Unfortunately for Nissan, businesses like these were vanishing fast in the 1990s, as nationwide chains bought out small local rivals. Whoever sealed the deal to subsume that cash-and-carry into a PLC probably demanded a Merc or BMW as part of the ensuing bonus. After almost eight years of trying, and a few thousand sold, the Maxima slid gently out of the British Nissan line-up, and was never replaced. A not altogether awful era had ended, leaving the everyday luxury car market slightly diminished. If you still wanted its ilk there was the Kia Magentis, one of the last of this undistinguished genre.

I’d actually had a brush with an earlier Nissan attempt to sell a mundane luxury car to the Brits. As a callow office boy, I once worked for a motor industry research firm which ran a ‘customer clinic’ to pit the 1984 Nissan Laurel against likely competitors. We hired one of those airport hotel conference suites at Heathrow and wheeled in a variety of German and British luxury cars to array around our wannabe candidate on the spongy, highly patterned carpet. As well as taking people’s coats, serving the coffees and handing out biros, one of my tasks of the day was to stick thick masking tape over every graphic mention of ‘Nissan’ and ‘Laurel’ on the car from hubcap and steering wheel to floor mats and headlight etchings, so our carefully chosen demographic would be in the dark as to this large, ugly, metallic brown newcomer. That way, the market researchers could get the unbiased feedback they needed.

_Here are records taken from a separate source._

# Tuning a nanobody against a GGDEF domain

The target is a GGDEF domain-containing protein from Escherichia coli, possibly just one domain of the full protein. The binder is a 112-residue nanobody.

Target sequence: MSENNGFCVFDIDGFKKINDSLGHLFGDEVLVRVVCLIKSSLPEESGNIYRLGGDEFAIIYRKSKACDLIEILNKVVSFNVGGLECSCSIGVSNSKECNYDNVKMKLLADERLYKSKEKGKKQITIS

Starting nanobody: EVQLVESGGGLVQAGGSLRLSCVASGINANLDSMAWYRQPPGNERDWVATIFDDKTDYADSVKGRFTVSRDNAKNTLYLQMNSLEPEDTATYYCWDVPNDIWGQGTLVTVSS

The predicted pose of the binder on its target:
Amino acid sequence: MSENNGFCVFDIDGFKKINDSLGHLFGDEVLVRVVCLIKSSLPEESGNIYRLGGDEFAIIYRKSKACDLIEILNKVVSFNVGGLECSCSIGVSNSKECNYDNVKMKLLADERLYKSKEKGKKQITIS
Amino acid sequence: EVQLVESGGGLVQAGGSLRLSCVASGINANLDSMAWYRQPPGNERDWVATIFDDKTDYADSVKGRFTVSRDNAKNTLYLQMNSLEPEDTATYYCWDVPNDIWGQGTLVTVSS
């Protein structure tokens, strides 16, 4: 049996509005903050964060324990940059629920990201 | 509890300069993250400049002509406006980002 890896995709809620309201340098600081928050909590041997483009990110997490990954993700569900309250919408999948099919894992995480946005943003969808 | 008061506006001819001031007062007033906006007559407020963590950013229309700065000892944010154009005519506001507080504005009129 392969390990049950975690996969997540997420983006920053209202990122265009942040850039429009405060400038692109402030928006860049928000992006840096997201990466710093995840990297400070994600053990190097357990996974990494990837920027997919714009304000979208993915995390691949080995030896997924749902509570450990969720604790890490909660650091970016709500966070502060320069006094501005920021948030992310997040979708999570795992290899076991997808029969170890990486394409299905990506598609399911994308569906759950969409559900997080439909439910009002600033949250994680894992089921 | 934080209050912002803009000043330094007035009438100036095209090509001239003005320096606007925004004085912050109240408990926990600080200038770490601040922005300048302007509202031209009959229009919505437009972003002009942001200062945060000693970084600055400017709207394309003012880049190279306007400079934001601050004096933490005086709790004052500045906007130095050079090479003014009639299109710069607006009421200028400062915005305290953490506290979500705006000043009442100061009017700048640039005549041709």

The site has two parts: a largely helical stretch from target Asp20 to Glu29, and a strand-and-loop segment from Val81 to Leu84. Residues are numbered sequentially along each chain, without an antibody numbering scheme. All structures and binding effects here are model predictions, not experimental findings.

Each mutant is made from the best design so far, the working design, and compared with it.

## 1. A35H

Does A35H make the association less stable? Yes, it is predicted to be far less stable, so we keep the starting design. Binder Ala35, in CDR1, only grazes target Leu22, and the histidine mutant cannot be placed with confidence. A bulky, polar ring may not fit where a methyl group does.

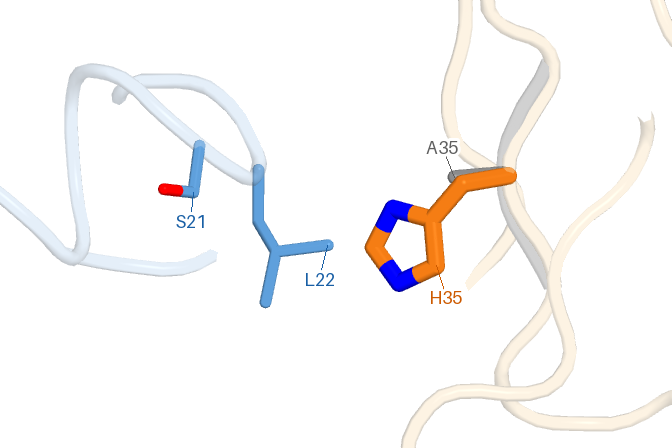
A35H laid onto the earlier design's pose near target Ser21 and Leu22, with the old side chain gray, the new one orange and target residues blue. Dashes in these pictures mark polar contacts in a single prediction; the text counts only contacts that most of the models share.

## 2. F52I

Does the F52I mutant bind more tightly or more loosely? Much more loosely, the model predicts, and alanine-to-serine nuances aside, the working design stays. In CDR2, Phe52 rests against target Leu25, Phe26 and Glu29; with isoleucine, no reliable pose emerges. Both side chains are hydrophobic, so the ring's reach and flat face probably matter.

The Laurel scored terribly against the Jaguar XJ6 and Mercedes E-Class present on just about every level when it came to desirability, and I think the company strongly advised Nissan that the car wasn’t right for the UK market. Six months later they launched it here anyway. So seeing them have another go with the Maxima always made me feel wistful; there are probably less than 200 still running, and now I am mature I’d quite like one, and I don’t even need to be an achiever to afford it.